Ah, yes, Rodgers. And Zach Wilson. And Sam Darnold. All reminders of Douglas’ fatal flaw: failure to identify and obtain the savior quarterback this franchise has been seeking five decades on from Hall of Famer Joe Namath’s heyday.

Douglas, who inherited Darnold when he was hired in 2019, should have immediately put the players, coaches and infrastructure around an obviously talented player rather than maroon him on a talent- and support-devoid island, not to be confused with Revis Island. Douglas should have provided Darnold with immediate reinforcements by drafting Chase or offensive tackle Penei Sewell – ironically, he became a mainstay of the Lions’ rebuild with Glenn – in 2021 rather than falling in love with Zach Wilson. (And make no mistake, I wrote the same thing with foresight, not hindsight, that year.)
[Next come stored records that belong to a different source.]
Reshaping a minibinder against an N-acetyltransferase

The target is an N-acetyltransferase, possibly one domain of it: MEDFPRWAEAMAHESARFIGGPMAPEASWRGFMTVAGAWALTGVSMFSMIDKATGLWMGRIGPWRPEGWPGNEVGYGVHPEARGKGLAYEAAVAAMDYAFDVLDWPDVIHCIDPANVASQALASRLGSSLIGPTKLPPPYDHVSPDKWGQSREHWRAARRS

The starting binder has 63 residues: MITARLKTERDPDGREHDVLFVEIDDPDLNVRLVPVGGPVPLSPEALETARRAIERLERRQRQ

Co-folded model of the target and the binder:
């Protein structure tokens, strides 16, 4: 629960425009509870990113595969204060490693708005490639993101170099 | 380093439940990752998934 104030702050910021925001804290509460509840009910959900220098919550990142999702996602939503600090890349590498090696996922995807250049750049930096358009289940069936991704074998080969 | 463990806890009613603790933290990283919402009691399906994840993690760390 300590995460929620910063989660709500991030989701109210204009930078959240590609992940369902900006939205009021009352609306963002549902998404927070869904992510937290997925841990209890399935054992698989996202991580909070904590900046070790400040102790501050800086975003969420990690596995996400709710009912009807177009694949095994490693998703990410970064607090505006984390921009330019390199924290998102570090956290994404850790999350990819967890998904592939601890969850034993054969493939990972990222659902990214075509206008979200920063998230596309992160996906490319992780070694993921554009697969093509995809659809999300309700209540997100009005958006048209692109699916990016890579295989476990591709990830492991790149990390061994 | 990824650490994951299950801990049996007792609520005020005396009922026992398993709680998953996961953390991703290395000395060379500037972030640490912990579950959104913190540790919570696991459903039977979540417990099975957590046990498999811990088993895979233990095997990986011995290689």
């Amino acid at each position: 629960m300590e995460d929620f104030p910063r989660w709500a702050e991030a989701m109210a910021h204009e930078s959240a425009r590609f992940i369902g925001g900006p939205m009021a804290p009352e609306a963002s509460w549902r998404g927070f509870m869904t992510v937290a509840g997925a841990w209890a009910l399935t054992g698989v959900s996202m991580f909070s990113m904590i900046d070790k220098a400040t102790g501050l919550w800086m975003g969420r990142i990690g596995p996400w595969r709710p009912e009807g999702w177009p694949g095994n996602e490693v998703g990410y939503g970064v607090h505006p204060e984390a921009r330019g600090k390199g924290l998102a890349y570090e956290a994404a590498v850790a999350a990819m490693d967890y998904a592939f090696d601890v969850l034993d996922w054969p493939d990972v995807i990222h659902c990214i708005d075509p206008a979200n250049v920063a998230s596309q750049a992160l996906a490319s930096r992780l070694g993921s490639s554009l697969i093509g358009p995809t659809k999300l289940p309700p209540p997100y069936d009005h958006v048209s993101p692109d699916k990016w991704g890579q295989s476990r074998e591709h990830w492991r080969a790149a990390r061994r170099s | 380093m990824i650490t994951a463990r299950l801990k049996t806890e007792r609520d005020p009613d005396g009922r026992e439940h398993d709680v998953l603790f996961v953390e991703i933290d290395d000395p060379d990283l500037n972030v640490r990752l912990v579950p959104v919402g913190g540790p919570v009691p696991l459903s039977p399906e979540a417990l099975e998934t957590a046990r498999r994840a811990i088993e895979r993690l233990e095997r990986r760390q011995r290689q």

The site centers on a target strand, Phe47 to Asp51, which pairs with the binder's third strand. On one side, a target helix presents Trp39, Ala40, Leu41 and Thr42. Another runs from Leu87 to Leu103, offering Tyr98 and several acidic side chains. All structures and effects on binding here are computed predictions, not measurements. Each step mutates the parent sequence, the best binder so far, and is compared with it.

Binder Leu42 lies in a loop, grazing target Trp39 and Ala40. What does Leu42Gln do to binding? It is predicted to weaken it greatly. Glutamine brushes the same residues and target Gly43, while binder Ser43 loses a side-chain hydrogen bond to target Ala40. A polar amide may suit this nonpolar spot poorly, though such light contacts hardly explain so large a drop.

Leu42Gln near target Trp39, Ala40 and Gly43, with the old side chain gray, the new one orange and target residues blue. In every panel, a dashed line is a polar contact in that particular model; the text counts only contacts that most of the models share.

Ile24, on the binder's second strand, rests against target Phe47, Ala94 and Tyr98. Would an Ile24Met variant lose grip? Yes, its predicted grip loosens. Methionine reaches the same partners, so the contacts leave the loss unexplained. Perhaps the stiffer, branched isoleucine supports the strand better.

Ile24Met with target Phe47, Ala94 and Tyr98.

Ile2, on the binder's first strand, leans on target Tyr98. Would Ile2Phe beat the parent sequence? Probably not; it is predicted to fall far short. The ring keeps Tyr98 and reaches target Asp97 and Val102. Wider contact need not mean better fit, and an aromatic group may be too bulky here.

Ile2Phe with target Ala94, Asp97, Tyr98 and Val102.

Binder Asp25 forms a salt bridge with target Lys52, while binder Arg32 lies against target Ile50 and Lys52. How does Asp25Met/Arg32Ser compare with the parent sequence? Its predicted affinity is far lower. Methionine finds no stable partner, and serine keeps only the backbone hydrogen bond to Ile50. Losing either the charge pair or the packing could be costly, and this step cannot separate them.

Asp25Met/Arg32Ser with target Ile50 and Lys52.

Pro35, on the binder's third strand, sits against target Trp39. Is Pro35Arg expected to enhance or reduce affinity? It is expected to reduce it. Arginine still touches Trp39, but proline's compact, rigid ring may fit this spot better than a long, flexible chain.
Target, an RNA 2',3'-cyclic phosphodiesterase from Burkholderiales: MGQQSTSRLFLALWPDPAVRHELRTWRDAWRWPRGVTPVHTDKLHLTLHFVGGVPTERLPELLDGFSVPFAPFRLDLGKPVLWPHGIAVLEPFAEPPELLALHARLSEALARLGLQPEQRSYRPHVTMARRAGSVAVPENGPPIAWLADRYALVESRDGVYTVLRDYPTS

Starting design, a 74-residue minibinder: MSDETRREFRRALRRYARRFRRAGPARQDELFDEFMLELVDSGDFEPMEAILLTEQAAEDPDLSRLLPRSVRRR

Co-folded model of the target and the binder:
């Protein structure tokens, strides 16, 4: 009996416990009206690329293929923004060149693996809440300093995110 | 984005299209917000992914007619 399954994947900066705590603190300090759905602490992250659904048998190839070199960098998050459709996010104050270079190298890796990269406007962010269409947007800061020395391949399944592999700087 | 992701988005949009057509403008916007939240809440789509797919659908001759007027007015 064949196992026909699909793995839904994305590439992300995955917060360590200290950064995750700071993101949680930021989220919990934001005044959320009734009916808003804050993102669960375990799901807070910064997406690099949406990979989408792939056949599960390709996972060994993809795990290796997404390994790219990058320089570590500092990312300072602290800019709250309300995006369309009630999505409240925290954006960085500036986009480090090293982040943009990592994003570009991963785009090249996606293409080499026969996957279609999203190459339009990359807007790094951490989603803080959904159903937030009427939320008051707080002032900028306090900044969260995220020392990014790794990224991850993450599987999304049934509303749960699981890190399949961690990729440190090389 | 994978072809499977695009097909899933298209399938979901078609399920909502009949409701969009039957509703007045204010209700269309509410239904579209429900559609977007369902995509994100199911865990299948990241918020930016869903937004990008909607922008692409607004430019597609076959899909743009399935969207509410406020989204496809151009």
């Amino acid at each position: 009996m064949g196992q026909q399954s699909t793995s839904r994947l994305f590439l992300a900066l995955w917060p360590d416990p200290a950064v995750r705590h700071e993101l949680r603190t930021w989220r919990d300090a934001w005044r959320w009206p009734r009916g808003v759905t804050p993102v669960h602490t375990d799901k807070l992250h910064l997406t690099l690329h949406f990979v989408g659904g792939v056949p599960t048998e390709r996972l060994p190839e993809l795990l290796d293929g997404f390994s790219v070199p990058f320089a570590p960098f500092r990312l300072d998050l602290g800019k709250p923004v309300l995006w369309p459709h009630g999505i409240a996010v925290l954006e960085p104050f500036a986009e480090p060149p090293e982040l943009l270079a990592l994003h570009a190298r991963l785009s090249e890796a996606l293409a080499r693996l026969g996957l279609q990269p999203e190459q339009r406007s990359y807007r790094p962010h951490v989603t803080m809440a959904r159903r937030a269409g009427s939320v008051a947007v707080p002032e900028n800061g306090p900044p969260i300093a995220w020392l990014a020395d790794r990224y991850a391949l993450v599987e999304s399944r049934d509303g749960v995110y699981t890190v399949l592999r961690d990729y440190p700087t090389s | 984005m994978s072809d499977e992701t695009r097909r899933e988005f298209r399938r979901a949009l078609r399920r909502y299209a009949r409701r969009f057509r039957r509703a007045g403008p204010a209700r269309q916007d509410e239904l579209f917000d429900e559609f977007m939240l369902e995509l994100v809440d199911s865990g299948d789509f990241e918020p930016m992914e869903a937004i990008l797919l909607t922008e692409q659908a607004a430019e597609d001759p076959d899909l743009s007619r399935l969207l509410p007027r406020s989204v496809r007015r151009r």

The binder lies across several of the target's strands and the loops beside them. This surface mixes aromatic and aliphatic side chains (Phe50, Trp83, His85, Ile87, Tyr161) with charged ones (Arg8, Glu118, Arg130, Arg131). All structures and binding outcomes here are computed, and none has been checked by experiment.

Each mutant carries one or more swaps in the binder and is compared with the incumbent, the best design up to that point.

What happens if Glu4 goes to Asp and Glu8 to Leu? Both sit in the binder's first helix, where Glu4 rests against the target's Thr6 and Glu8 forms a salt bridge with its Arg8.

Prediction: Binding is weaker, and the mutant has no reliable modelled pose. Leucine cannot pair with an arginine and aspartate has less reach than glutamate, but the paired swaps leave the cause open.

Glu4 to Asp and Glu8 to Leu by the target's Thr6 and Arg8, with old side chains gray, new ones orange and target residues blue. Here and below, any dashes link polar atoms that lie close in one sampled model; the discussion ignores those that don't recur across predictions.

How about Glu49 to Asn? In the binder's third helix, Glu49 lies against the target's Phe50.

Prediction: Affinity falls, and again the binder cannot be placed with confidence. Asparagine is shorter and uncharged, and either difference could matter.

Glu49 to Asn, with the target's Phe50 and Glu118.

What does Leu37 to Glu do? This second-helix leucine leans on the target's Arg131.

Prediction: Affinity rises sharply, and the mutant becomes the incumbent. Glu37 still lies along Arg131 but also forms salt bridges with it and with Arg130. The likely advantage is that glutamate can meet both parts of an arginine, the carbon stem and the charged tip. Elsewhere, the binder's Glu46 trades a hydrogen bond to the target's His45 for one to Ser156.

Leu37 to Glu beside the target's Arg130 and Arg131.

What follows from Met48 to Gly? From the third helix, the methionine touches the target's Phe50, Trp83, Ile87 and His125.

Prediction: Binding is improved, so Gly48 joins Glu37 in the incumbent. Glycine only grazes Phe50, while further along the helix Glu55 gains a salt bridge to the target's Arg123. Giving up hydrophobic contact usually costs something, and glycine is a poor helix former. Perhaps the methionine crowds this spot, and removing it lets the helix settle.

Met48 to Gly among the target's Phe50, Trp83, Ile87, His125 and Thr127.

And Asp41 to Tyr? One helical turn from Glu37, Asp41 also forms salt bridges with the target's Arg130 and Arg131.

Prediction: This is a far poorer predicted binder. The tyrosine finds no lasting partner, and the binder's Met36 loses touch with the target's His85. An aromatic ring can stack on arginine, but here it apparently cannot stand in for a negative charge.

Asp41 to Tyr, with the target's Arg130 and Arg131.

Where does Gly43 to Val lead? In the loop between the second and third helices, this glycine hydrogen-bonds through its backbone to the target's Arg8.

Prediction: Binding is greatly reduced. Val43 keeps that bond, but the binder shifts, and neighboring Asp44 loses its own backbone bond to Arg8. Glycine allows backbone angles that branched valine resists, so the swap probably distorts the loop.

Instead, Douglas went for Zach Wilson, who put on a show at his BYU pro day four years ago but couldn’t beat Coastal Carolina when it counted nor do much of anything right in the NFL – despite having better players and coaches around him than did Darnold, whom Douglas exported to the Carolina Panthers. Then, after two years of the Zach Wilson Experience – naturally, the headlines he generated off the field created a bigger stir than anything he did on it – Douglas was compelled, whether by choice or decree, to trade for Rodgers in 2023.

You know the rest.

Again, the Jets don’t play a game that counts for another 53 days. But the 53-man roster seems to be shaping up nicely as Mougey and Glenn reinvest in Douglas’ wins while seemingly accruing some of their own after crafting a draft class that was almost universally praised in April. That followed the fairly high-reward, low-risk signing of quarterback Justin Fields in March. He’s said and done all the right things since, on and off the field, while being reunited with Garrett Wilson, his teammate at Ohio State.

“I think I can be great, and that’s been the goal for me my whole life, my whole career,” Fields, who often gave Glenn fits as a member of the Chicago Bears, said during Jets OTAs in May. “I think the sky’s the limit for this team, for this offense.

“I mean, we have all the guys we need, we have all the talent. So it’s really just going to come down to discipline and execution when the games come.”

And they’re certainly coming. That’s when Fields must prove the eye-popping talent he frequently displayed with the Bears – with whom he had Darnold-level help – and in an aborted opportunity last year with the Pittsburgh Steelers can be consistently reproduced under first-year offensive coordinator Tanner Engstrand.

At minimum, Fields is already feeding into the mentality Glenn wants from his team.

“This guy is just a workaholic. He comes in early, he’s here late, and he’s trying to digest everything and download all the information and do things the right way,” Engstrand said of Fields during June’s minicamp.

“He’s trying to do things that we’re asking, and I think he’s really put the next foot forward every day, just trying to stack days, and it’s been really good.”

Even if Fields doesn’t blossom into the franchise quarterback many thought he might be when he was drafted by Chicago, nine spots after Zach Wilson, in 2021, it wouldn’t result in the kind of calamitous mistake that can set a franchise back years. Best case, Fields becomes the Jets’ version of Detroit’s Jared Goff, something of a reclamation project who simply needed a change of scenery. Worst case? The Jets seem increasingly well positioned to take another whack (or two) at their quarterback conundrum, the 2026 draft potentially a target-rich environment from that perspective.

For now, things aren’t necessarily quiet around the Jets as training camp approaches and the new money flies around while Glenn and Mougey literally take care of business.

But, as Douglas could surely tell you, that’s hardly business as usual in these parts.